The brain is a frequent site of metastases in patients with advanced lung cancer and can be associated with substantial morbidity. Historically, poor prognosis associated with brain metastases has led to therapeutic nihilism as a self-fulfilling prophecy. Over the past 10 years, however, with earlier detection of brain metastases and improved local treatment options, survival and prognosis have improved. These improvements are two of several factors that provide justification for including patients with brain metastases in clinical trials of new systemic therapies. We address several commonly cited beliefs that have hindered the development of therapeutic agents for central nervous system malignancies, and we advance reasons that we feel justify including patients with brain metastases in clinical trials of new therapeutic approaches for lung cancer.

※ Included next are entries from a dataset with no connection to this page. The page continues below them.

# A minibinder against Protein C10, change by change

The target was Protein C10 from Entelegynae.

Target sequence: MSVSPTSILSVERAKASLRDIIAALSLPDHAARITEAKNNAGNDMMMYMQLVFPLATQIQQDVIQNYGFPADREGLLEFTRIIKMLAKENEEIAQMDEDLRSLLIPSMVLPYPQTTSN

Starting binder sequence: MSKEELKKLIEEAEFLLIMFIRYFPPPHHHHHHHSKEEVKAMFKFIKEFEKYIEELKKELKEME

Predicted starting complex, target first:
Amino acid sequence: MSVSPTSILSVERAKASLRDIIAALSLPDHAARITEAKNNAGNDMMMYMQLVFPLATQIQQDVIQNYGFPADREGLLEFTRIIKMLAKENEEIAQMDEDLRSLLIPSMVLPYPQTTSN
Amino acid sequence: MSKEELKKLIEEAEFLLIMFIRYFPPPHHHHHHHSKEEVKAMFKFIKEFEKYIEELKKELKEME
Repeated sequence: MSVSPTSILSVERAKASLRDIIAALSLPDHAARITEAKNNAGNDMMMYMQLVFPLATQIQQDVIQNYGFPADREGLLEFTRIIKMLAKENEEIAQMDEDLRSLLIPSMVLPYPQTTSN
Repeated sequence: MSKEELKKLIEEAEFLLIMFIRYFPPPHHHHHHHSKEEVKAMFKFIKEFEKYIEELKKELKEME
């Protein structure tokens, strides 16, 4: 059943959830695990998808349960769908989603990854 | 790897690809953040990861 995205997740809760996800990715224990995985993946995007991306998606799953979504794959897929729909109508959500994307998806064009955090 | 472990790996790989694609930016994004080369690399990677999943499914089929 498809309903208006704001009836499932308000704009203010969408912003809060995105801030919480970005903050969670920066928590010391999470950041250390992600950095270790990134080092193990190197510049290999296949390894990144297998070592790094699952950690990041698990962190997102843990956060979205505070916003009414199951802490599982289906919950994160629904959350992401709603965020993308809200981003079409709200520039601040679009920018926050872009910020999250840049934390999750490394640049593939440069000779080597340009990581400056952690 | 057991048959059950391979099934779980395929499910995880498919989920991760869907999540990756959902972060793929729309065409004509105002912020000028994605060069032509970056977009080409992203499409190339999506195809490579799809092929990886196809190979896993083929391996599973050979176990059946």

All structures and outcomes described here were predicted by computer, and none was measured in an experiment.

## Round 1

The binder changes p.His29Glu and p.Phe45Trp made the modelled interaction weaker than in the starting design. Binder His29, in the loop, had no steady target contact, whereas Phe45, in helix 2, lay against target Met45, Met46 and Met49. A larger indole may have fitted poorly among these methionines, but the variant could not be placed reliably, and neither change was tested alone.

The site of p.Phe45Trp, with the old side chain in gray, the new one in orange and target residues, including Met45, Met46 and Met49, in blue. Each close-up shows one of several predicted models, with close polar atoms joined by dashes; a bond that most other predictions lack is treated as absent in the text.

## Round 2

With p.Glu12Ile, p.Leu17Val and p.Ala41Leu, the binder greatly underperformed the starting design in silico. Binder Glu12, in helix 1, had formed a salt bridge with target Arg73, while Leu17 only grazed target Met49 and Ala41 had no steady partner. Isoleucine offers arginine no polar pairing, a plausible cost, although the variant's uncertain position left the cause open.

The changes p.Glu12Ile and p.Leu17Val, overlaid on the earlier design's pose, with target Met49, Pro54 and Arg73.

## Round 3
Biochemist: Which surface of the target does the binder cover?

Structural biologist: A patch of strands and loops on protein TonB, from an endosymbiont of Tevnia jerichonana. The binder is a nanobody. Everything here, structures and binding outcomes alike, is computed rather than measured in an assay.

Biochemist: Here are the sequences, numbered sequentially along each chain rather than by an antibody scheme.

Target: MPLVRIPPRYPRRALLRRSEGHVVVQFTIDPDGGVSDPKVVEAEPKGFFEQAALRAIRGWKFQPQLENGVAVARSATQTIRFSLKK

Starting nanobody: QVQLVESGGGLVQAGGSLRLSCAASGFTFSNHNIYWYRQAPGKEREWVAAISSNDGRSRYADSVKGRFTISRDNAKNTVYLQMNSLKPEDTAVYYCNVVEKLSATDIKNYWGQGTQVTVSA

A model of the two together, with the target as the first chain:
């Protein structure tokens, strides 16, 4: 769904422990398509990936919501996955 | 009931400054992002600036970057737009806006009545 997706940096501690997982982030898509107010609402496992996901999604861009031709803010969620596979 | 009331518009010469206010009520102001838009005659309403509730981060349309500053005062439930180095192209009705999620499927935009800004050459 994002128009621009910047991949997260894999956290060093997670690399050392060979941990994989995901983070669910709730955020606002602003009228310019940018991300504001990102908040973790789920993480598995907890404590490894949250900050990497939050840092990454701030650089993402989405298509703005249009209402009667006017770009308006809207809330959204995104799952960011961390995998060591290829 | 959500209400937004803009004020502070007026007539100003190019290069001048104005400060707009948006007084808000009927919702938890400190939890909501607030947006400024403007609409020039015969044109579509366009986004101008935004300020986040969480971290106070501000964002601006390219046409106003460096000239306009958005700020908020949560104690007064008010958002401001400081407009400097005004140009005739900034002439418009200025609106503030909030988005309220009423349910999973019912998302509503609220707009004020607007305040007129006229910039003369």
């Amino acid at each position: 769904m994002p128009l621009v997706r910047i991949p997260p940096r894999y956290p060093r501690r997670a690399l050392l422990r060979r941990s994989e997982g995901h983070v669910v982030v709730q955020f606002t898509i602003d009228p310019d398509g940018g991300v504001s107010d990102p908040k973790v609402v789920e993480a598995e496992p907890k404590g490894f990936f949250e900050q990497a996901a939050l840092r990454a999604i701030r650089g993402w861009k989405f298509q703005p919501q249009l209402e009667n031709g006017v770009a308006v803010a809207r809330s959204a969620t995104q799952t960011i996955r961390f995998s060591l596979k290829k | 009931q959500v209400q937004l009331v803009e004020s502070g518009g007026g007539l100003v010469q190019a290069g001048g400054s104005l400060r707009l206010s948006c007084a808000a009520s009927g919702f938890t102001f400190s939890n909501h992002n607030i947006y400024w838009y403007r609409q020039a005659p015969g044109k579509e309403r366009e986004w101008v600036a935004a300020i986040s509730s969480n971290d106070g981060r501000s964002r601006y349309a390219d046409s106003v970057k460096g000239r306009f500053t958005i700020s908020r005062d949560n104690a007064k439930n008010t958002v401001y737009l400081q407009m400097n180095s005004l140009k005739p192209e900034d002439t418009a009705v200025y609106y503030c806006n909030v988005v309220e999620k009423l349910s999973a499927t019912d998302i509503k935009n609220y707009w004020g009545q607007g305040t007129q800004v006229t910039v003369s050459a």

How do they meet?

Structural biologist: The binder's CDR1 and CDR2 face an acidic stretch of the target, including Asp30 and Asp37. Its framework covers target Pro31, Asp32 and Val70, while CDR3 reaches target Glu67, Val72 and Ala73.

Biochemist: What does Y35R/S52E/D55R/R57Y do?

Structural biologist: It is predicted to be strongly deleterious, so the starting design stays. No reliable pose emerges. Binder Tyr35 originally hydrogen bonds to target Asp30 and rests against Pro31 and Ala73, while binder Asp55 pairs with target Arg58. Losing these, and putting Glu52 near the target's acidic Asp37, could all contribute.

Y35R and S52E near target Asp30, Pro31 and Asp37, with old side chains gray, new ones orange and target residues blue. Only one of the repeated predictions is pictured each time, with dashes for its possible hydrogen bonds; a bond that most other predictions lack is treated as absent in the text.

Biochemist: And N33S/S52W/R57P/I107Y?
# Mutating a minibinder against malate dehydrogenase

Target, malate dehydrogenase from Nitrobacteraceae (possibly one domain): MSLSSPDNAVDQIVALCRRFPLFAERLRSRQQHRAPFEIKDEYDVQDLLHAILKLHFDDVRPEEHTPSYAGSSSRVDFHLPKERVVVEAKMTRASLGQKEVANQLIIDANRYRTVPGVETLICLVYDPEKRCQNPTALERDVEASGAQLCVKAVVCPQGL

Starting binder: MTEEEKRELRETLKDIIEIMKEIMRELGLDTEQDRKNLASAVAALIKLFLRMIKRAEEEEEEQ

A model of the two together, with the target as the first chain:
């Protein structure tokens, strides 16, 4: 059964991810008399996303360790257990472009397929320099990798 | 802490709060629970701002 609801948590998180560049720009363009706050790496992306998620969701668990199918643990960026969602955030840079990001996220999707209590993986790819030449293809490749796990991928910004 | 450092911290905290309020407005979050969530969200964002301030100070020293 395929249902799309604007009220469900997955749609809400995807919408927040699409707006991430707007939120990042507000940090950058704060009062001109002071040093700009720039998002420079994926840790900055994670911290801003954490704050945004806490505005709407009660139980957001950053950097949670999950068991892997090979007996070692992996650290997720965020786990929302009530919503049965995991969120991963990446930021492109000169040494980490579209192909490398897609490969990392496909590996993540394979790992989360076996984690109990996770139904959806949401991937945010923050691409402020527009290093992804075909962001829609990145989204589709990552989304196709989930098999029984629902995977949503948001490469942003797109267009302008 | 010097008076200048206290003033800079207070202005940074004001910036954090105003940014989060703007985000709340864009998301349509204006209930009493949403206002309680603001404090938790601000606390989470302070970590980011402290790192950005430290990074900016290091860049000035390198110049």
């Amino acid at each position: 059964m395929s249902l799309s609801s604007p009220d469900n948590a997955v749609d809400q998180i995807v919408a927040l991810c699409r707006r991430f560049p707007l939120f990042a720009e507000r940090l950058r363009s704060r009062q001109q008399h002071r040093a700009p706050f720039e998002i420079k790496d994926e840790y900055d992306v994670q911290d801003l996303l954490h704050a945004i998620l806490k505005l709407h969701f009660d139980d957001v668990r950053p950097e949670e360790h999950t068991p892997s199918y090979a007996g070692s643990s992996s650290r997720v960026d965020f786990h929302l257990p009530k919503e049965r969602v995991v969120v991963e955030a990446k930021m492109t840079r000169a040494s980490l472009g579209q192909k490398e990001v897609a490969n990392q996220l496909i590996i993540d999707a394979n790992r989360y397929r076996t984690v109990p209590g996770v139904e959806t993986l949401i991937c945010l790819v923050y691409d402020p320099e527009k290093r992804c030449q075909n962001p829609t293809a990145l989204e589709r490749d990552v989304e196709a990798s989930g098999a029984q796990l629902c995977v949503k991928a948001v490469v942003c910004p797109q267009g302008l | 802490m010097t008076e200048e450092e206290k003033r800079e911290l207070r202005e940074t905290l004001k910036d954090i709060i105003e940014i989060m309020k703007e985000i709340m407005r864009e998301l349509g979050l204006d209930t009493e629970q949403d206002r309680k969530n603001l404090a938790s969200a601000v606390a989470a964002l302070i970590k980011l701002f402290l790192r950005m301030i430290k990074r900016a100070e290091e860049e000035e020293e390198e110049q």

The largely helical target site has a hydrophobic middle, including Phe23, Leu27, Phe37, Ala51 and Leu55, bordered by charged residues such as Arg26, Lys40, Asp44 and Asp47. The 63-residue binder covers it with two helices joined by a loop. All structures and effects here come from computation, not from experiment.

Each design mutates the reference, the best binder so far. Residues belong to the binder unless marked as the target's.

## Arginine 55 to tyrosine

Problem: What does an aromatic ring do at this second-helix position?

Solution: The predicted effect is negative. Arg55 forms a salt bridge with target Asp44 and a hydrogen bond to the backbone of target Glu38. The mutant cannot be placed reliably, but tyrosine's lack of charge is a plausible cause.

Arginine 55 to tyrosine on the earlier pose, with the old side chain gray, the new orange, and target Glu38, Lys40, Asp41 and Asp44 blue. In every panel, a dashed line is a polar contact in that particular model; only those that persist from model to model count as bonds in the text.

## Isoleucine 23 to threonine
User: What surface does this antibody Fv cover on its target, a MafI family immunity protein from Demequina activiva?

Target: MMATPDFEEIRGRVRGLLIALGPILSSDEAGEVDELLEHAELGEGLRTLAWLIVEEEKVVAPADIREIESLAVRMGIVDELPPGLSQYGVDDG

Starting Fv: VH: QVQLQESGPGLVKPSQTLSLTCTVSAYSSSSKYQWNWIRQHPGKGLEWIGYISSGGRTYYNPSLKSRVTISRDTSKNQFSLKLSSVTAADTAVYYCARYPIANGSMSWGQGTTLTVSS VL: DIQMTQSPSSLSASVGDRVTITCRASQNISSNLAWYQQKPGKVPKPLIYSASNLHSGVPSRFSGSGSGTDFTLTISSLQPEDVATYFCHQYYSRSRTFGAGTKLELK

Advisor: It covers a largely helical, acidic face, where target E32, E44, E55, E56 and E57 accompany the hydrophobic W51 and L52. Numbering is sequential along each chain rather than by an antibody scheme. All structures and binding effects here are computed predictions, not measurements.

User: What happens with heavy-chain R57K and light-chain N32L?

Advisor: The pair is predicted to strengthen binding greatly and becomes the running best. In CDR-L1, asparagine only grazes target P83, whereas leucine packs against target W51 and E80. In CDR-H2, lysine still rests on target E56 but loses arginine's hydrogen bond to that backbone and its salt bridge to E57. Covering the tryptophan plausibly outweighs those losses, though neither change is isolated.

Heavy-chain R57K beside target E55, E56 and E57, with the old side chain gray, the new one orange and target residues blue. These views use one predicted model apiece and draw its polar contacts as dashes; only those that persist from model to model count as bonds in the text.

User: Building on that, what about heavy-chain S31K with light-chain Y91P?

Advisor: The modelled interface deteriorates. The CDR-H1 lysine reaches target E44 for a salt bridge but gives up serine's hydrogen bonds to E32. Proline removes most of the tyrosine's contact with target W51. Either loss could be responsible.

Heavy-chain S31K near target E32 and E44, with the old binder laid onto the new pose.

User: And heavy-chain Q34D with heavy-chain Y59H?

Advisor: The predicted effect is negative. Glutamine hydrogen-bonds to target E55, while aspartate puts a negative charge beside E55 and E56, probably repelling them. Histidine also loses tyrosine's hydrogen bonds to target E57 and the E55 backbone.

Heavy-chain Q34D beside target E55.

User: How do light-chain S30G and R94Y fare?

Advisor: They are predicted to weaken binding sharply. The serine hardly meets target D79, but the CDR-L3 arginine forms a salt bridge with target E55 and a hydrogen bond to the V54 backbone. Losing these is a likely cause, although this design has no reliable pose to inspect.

The Blood-Brain Barrier May Not Substantially Impede Drug Delivery Into Brain Metastases
The microvasculature of the brain parenchyma is lined by a continuous, nonfenestrated endothelium with tight junctions and has little pinocytic vesicle activity.[1,2] This blood-brain barrier (BBB) limits the entrance of circulating macromolecules into the brain parenchyma. The BBB and the lack of a lymphatic system are responsible for maintaining the brain as an immunologically privileged site and for protecting the brain against the entry of most drugs and invasion by microorganisms. This barrier has been hypothesized to be a reason why brain neoplasms and metastases are often resistant to chemotherapeutic drugs.[4,5]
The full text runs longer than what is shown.